[REQUIRED ACTION]: Where a line of the data below has the string "binder", copy that line.

[SOURCE RECORDS]:
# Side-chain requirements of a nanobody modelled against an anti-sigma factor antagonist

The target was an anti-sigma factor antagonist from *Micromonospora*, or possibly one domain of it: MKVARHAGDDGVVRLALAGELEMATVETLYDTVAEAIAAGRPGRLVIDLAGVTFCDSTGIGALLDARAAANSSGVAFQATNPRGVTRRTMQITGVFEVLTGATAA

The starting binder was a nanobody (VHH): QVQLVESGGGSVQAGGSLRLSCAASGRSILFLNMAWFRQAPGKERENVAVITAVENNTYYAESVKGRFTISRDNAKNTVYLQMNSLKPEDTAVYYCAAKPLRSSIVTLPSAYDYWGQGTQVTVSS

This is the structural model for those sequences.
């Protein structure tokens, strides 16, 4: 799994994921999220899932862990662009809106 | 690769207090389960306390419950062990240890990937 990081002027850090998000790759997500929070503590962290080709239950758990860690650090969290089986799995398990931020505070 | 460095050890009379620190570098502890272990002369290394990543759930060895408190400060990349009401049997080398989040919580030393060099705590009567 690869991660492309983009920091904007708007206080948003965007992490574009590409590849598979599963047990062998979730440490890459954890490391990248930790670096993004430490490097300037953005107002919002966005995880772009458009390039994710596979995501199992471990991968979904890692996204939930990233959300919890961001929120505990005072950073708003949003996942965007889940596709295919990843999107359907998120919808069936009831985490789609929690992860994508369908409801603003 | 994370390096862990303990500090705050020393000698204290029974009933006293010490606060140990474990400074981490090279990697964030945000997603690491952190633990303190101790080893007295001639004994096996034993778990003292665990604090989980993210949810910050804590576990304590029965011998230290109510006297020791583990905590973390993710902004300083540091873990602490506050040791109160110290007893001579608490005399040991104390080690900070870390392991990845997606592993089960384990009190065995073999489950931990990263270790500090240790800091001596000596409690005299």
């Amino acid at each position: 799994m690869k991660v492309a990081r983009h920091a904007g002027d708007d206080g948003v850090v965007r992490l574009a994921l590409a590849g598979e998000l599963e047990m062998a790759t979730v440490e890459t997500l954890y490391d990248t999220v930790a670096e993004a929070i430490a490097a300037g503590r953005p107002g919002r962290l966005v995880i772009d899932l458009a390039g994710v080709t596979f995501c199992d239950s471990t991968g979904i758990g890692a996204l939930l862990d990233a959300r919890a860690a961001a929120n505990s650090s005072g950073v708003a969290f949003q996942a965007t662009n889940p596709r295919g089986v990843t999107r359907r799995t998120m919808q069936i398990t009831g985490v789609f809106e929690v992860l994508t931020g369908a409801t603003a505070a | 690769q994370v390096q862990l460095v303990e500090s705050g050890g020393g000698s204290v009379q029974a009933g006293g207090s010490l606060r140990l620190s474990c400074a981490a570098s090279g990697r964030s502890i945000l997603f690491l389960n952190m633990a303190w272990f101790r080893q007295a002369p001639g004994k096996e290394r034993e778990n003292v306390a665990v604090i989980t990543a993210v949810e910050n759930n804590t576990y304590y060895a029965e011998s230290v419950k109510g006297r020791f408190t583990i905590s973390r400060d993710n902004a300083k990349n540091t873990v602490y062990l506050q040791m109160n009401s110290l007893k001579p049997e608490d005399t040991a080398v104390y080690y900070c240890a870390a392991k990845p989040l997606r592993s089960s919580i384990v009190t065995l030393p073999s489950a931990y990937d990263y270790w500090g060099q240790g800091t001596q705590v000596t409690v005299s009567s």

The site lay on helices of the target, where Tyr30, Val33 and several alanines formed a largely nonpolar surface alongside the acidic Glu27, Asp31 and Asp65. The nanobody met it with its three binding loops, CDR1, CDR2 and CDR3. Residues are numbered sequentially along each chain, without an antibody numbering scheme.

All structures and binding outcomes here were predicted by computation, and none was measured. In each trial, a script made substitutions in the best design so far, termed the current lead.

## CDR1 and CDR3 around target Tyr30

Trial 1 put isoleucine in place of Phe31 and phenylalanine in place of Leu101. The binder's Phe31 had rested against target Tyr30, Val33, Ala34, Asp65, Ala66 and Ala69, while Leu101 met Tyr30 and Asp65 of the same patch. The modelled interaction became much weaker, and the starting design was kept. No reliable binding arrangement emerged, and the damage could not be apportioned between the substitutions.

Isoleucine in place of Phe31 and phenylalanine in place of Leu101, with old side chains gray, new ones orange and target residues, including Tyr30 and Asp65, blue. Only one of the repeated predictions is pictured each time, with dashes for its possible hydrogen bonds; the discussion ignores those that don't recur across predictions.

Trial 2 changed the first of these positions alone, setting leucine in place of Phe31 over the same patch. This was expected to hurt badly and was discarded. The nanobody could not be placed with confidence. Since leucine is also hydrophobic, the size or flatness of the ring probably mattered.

[WRITTEN ANSWER]:
The starting binder was a nanobody (VHH): QVQLVESGGGSVQAGGSLRLSCAASGRSILFLNMAWFRQAPGKERENVAVITAVENNTYYAESVKGRFTISRDNAKNTVYLQMNSLKPEDTAVYYCAAKPLRSSIVTLPSAYDYWGQGTQVTVSS
Trial 1 put isoleucine in place of Phe31 and phenylalanine in place of Leu101. The binder's Phe31 had rested against target Tyr30, Val33, Ala34, Asp65, Ala66 and Ala69, while Leu101 met Tyr30 and Asp65 of the same patch. The modelled interaction became much weaker, and the starting design was kept. No reliable binding arrangement emerged, and the damage could not be apportioned between the substitutions.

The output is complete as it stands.